Companies stockpiling Bitcoin in anticipation of ransomware attacks

Posted May 20, 2017

WannaCry, which started last Friday, is the biggest ransomware attack the world has seen so far.

But WannaCry does at least one thing well: Flawlessly encrypts all the files on an affected machine. Instead, whenever you trade in bitcoin, you use a so-called private key associated with your wallet to generate a bit of code - called an address - that is then publicly associated with your transaction but with no personal identifying information. After the attack, it fell, but has since regained ground.

Cyber-criminals on Friday unleashed a vicious attack globally, encrypting files stored within computers and demanding $300 or $600 in bitcoins to unlock or restore the documents.

Even as the world is facing the brunt of WannaCry ransomeware attack, Himachal Pradesh is so far "protected" from the deadly malware. Given that a week hasn't passed since the first reports of infections, it's possible there will be another surge of payments over the next week.

Bitcoin is the mother of all cryptocurrencies.

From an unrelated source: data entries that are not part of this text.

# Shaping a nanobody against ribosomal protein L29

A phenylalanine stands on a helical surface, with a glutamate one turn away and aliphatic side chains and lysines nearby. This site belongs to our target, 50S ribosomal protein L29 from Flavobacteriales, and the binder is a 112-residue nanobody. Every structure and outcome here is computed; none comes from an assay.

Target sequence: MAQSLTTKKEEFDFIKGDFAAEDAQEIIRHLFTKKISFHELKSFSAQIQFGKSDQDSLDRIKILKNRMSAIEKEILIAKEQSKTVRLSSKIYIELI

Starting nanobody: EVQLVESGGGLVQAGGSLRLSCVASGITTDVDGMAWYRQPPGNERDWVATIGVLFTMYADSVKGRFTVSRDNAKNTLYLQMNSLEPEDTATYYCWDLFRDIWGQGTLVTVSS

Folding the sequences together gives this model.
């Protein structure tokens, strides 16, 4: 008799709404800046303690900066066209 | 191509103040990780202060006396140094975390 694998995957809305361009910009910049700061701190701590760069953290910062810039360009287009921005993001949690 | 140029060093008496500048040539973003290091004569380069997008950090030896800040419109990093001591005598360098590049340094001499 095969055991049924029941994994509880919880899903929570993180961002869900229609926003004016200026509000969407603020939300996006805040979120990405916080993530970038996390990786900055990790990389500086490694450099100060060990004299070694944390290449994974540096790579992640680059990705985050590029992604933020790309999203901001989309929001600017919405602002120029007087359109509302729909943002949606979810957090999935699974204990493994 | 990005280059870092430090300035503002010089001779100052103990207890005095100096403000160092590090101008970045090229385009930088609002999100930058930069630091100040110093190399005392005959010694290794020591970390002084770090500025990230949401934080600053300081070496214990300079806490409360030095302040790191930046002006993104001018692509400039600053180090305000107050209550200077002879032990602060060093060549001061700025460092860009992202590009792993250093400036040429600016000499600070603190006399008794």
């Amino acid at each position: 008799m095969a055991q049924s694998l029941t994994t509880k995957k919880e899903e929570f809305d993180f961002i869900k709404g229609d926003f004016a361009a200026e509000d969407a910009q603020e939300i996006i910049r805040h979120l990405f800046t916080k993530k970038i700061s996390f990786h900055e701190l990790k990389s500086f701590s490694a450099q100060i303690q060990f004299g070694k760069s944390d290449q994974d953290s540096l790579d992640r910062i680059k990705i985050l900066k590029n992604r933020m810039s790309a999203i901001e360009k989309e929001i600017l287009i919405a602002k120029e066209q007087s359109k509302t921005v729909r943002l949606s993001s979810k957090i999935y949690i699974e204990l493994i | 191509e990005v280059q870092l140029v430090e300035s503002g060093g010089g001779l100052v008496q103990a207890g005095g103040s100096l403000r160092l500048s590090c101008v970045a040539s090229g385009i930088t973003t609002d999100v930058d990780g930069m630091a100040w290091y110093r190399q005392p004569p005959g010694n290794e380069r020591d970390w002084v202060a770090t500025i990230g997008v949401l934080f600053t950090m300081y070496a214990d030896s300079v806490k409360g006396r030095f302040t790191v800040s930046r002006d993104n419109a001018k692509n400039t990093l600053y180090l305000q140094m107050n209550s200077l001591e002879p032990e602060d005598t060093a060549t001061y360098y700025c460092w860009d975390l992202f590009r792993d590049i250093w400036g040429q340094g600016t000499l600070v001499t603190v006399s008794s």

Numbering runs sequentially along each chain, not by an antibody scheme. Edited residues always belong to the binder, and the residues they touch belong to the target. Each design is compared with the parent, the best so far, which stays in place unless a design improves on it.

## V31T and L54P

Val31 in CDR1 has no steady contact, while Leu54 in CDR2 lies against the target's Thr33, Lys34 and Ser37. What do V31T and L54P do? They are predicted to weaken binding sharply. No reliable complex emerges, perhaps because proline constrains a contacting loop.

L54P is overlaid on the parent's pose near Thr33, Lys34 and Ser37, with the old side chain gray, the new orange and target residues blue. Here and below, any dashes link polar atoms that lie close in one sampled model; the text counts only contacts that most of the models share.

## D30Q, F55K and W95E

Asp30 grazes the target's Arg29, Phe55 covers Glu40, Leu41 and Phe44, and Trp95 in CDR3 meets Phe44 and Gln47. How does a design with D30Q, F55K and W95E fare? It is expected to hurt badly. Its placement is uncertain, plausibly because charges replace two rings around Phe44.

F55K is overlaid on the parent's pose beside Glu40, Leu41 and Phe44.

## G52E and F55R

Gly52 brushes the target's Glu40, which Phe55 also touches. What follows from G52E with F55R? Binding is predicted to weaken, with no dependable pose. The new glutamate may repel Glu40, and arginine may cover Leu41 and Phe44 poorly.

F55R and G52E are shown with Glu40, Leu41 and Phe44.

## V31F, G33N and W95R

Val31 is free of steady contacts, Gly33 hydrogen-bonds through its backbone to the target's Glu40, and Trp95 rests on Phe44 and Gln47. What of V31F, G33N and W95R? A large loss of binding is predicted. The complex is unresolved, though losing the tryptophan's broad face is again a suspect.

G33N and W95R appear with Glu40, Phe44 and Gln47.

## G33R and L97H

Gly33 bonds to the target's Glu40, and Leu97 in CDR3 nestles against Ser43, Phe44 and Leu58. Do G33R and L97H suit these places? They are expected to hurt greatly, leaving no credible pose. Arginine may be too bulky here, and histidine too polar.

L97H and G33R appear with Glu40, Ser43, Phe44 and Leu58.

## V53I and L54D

The irreversible nature of transactions means that stolen bitcoins diverted to another wallet, due to hacking or dishonest trading partners, can not be reversed and recovered. The idea here is that a buyer shows up with an amount in cash, cash they had no trouble acquiring because their money isn't all tied up in bitcoin, and they hand this cash to the bitcoin seller. Now, it's been revealed that the bitcoin "wallet" used to receive WannaCry's ill-gotten digital gains has raised only a bit more than $69,000.

At the same time, however, the Bitcoin blockchain is also completely transparent. The USP of bitcoin, however, remains in the fact that it can not be traced back to those availing it. If they ever do try to move the funds without taking appropriate precautions, they could get caught.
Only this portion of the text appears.